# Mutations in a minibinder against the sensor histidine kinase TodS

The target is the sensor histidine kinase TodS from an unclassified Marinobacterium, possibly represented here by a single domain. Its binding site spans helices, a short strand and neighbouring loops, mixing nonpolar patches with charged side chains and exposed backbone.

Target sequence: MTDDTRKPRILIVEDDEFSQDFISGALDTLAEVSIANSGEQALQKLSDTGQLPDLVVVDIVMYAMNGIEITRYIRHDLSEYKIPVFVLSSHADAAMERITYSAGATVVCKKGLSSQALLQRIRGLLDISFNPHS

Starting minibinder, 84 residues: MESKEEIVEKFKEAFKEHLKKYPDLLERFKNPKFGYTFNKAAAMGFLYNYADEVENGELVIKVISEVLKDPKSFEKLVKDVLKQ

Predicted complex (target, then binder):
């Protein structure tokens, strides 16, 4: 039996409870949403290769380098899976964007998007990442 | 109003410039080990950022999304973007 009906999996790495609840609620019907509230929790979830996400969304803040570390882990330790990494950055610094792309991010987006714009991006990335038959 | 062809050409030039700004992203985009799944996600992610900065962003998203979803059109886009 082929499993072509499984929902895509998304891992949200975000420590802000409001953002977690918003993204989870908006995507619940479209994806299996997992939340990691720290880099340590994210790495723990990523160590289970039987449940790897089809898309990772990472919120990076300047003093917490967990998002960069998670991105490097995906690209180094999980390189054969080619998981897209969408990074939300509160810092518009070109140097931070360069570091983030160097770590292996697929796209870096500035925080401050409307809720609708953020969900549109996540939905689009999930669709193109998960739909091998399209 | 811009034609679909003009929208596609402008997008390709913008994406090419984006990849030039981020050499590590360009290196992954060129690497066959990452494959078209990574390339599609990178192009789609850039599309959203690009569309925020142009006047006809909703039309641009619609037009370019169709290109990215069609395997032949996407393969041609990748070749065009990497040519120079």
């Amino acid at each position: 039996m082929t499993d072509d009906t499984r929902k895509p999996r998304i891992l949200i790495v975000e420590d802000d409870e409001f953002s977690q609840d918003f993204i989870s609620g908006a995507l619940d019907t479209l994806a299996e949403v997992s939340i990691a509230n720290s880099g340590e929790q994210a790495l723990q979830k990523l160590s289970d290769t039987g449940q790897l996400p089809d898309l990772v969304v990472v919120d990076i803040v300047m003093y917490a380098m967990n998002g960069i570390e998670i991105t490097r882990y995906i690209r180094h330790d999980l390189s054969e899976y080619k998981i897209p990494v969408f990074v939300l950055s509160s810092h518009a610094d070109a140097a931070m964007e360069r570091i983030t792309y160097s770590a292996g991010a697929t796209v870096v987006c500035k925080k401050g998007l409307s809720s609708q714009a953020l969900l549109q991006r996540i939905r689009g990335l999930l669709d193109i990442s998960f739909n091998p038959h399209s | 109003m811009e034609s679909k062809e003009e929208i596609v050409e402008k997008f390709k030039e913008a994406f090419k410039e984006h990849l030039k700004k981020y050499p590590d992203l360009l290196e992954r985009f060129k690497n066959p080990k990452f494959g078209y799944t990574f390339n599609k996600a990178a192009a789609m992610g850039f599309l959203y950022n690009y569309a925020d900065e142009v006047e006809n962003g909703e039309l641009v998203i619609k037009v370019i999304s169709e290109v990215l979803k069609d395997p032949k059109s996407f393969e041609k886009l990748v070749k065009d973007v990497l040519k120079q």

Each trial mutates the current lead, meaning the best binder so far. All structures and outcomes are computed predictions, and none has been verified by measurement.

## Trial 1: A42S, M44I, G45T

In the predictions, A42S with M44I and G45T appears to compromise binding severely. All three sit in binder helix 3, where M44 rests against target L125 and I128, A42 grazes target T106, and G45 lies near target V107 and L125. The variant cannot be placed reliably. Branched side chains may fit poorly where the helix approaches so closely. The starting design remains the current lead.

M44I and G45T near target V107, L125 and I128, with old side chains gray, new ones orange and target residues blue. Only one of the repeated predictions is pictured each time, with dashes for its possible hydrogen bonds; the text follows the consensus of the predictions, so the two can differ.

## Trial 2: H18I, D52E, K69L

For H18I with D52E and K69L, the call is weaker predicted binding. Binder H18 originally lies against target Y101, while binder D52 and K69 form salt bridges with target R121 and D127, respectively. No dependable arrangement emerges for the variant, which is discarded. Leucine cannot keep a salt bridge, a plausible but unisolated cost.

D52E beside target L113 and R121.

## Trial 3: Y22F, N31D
====================
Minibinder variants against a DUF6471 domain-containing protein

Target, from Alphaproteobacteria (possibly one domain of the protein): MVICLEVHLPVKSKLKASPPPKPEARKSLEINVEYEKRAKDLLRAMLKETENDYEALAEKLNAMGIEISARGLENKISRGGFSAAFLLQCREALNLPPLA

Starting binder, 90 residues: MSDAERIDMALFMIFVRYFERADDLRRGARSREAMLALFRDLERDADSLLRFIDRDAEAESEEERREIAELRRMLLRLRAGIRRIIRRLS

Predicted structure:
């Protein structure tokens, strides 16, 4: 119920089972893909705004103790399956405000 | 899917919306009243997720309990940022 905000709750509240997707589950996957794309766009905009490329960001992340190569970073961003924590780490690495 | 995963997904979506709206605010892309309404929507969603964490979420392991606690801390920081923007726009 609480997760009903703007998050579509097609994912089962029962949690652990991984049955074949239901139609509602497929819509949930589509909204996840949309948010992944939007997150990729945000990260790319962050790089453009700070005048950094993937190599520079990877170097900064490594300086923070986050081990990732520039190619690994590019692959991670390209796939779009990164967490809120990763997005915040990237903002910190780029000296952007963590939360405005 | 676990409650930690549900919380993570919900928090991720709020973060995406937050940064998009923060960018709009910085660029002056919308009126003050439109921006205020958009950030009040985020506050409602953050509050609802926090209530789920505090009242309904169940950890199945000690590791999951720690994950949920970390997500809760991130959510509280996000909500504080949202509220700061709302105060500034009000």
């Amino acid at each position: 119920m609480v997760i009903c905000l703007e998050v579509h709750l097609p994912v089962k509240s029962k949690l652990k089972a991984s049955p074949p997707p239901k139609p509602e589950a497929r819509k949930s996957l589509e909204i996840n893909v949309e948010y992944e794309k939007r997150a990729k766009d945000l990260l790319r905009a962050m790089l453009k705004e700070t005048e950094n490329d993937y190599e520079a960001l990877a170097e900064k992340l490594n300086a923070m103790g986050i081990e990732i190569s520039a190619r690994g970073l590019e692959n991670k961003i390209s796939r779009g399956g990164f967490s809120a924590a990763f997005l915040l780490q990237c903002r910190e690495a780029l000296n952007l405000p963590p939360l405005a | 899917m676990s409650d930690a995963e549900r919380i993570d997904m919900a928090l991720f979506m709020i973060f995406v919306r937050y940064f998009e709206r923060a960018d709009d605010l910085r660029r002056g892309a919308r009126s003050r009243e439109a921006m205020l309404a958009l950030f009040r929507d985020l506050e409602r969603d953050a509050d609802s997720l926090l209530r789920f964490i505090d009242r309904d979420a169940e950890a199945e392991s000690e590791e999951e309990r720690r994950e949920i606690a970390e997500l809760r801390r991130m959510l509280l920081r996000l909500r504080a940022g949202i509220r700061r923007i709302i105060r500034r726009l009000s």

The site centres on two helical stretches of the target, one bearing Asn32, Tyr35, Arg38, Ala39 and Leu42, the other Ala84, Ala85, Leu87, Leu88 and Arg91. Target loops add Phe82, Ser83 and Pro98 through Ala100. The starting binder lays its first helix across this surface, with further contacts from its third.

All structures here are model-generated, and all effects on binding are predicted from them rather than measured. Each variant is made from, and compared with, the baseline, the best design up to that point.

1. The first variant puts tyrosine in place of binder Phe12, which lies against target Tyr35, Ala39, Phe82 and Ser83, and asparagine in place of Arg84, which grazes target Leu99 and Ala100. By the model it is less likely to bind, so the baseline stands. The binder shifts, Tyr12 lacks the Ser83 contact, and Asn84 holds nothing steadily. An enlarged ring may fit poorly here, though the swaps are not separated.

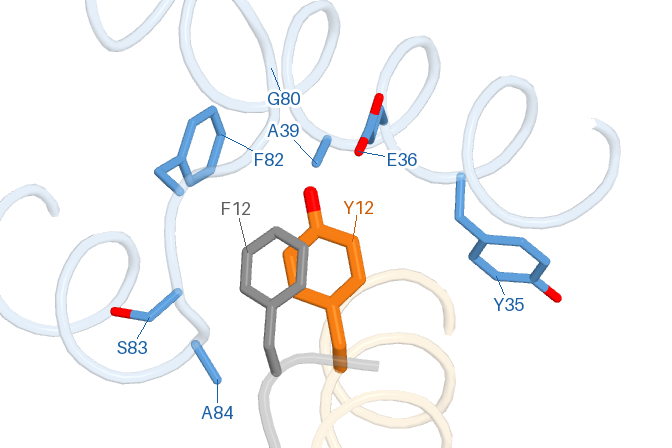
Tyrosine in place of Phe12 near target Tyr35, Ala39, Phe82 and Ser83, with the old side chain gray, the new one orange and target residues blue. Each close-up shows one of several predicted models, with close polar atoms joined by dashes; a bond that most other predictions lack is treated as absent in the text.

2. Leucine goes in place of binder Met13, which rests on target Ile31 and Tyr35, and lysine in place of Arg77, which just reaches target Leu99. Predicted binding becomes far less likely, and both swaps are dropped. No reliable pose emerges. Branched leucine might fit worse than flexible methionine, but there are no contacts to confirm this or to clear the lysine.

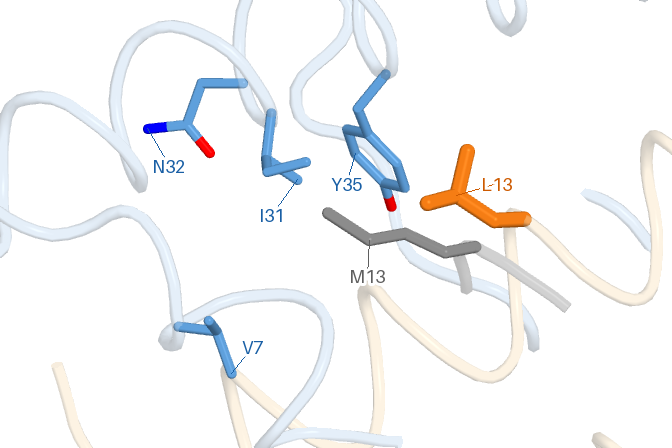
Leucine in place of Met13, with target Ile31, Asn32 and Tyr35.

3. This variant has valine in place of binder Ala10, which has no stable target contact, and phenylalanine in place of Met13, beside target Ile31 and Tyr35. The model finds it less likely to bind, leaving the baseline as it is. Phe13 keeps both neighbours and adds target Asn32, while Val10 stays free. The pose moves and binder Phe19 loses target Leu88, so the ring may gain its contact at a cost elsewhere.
====================
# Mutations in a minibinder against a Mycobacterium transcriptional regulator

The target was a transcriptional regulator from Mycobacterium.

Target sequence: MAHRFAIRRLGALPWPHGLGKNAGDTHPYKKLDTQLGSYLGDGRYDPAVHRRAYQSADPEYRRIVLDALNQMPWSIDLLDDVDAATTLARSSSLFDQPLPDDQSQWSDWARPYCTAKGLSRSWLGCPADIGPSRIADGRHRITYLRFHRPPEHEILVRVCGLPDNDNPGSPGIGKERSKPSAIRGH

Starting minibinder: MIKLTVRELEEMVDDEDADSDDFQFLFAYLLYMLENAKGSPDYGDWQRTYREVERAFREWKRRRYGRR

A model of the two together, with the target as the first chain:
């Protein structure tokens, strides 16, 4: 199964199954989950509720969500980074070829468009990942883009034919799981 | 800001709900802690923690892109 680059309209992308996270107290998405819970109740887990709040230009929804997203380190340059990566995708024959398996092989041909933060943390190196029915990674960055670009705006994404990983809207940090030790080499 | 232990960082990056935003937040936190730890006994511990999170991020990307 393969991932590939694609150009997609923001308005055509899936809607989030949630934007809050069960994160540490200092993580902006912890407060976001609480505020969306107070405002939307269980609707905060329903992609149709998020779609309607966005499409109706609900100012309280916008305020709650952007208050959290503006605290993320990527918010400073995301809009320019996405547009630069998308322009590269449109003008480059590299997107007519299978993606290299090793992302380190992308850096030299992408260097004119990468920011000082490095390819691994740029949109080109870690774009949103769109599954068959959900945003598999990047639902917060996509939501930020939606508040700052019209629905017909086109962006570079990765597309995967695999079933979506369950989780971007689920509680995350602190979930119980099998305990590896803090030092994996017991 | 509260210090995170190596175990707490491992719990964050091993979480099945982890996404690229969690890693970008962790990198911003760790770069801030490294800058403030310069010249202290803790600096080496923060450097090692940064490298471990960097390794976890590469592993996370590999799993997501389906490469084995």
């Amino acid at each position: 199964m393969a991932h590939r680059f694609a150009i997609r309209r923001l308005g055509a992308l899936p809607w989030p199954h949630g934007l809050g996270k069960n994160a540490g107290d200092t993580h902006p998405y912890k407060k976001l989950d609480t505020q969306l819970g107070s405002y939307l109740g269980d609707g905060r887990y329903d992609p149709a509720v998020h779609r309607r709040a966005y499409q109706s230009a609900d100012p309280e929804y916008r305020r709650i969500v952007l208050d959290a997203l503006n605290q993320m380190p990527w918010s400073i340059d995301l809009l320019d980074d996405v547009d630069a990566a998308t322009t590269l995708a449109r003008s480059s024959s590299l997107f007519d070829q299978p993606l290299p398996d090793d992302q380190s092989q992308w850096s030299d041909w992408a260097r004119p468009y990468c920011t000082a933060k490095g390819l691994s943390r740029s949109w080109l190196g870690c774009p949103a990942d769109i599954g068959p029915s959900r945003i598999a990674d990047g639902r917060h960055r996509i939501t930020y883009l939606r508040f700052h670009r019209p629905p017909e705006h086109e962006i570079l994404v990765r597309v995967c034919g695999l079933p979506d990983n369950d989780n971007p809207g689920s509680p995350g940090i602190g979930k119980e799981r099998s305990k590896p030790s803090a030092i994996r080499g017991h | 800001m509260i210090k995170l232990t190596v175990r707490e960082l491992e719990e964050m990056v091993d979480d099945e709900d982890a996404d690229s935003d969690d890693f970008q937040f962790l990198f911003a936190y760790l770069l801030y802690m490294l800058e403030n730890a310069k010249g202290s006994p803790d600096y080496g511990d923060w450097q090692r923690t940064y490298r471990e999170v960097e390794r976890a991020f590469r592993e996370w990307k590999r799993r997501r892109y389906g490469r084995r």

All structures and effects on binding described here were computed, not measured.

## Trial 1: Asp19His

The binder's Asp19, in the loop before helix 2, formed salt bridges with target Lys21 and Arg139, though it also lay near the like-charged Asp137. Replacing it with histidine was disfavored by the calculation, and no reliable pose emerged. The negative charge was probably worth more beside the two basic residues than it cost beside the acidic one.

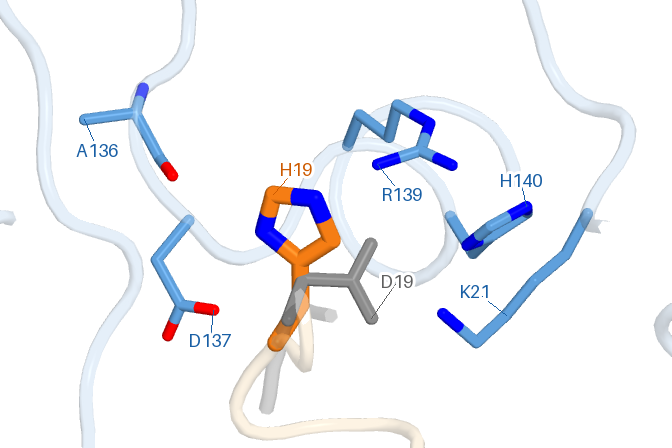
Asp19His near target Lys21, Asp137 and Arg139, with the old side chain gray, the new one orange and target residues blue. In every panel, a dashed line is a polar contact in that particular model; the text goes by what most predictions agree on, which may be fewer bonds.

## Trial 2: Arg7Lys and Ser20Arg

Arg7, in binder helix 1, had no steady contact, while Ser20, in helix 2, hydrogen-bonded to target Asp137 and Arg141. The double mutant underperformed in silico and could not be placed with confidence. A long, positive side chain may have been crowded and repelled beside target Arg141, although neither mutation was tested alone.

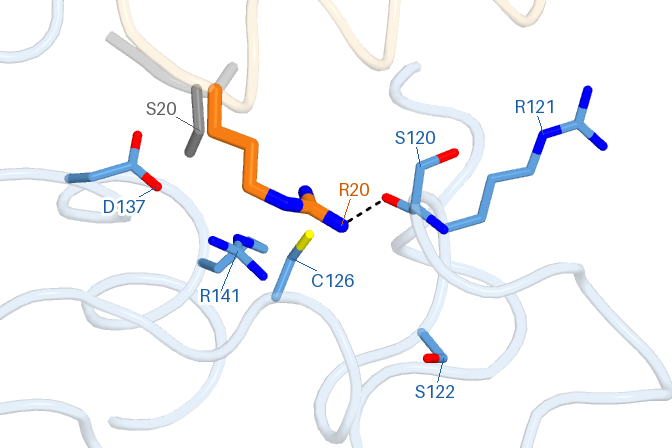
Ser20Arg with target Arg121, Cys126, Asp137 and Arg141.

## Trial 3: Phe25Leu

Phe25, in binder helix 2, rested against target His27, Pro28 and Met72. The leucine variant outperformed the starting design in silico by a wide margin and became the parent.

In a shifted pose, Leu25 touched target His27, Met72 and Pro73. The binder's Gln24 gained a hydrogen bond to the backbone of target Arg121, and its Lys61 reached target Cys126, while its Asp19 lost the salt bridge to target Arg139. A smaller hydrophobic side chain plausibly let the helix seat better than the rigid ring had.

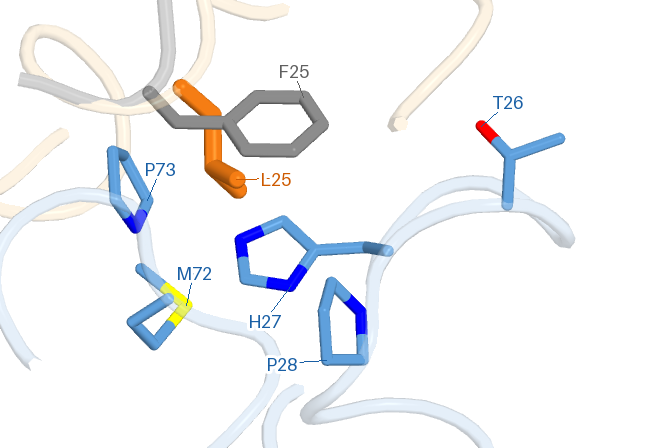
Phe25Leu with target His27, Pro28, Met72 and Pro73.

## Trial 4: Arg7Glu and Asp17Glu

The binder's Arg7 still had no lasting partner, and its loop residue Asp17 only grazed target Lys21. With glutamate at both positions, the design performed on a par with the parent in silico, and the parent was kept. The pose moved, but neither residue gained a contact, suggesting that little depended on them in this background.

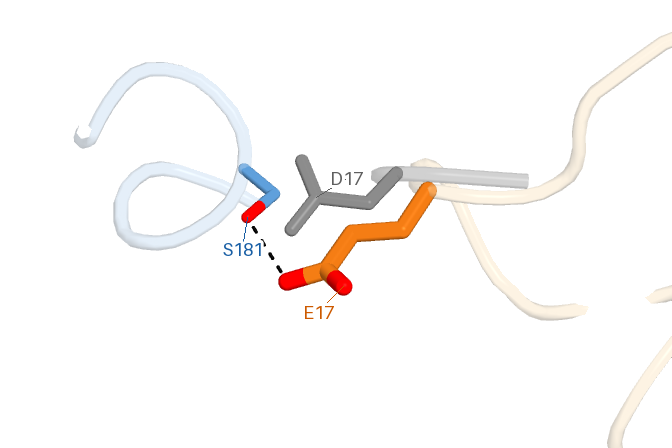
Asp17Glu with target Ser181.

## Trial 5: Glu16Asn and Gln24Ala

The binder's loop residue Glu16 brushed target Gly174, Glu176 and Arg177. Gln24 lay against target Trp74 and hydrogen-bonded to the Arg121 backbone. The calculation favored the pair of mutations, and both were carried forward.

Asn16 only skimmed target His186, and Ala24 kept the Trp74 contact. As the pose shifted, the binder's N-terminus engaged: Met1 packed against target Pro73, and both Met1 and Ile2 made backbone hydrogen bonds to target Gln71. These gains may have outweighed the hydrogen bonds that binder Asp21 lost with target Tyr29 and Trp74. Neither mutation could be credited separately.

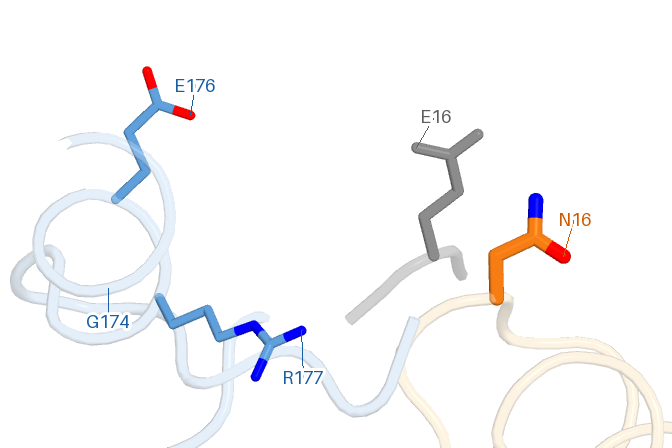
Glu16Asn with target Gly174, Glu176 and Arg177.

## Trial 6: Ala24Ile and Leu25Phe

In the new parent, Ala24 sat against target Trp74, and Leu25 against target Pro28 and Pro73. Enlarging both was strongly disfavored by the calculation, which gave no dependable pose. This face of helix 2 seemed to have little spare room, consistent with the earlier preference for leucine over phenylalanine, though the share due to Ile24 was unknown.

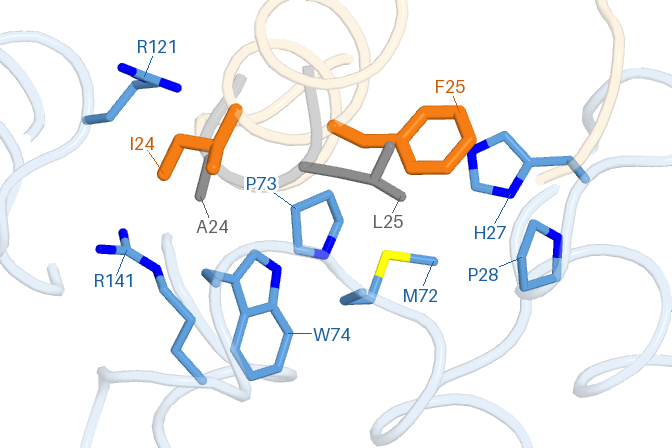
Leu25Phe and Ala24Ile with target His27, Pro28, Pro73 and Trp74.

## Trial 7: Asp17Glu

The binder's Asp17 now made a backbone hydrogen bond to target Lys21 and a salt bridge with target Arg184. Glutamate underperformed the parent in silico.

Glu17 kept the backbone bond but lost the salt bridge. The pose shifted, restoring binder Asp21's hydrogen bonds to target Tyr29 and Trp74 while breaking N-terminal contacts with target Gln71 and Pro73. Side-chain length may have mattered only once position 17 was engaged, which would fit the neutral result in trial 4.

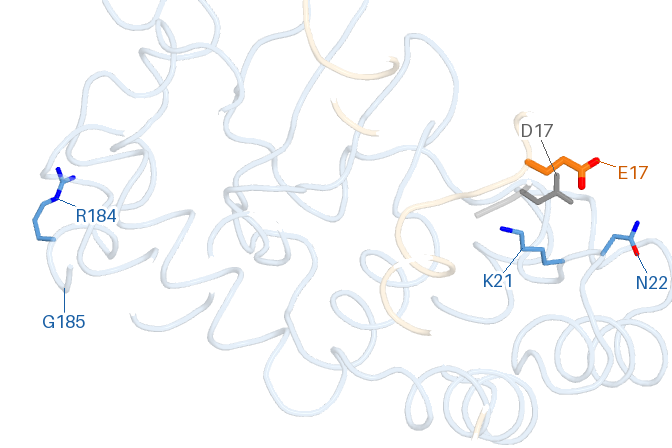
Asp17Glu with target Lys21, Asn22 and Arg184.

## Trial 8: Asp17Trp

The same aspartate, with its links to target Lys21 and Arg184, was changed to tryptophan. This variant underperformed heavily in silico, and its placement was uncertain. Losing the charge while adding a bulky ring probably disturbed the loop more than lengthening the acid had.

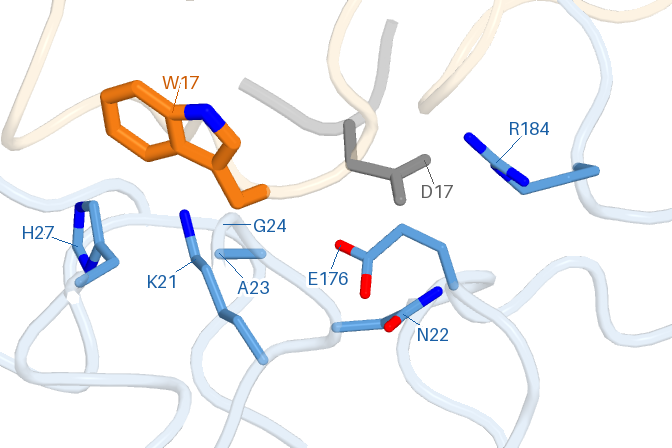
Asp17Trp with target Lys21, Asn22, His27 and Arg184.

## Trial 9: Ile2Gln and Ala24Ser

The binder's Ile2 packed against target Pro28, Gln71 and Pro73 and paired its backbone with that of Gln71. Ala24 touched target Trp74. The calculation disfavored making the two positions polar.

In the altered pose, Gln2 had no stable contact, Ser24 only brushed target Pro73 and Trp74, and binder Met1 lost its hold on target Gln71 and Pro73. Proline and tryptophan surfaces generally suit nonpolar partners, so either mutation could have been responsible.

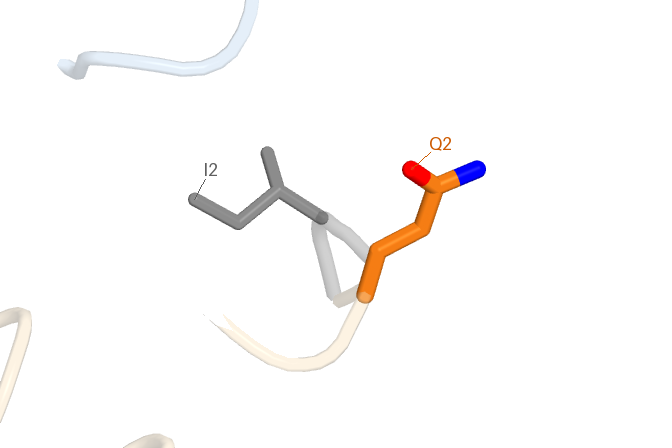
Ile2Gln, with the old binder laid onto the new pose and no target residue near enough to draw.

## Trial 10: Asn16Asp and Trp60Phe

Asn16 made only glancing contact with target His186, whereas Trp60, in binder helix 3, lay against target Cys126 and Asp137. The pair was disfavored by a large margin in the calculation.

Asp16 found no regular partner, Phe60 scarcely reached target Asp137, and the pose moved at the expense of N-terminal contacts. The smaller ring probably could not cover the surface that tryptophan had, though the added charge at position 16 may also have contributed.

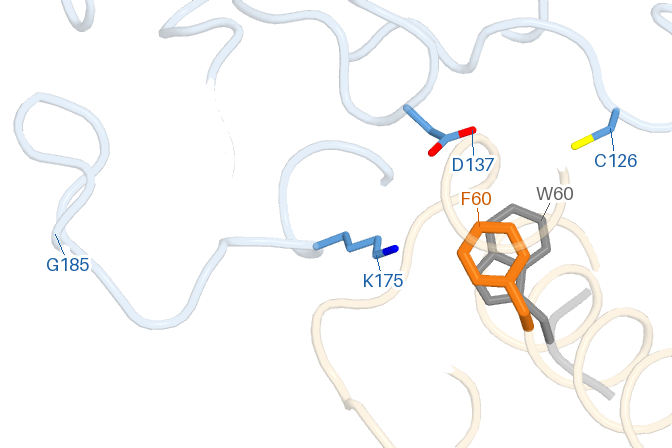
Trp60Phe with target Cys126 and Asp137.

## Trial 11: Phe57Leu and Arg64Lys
====================
• _Task requirements_: The lines to return are those in the entries above that hold "were".

• _Exercise response_:
All structures and effects on binding described here were computed, not measured.
The binder's loop residue Glu16 brushed target Gly174, Glu176 and Arg177. Gln24 lay against target Trp74 and hydrogen-bonded to the Arg121 backbone. The calculation favored the pair of mutations, and both were carried forward.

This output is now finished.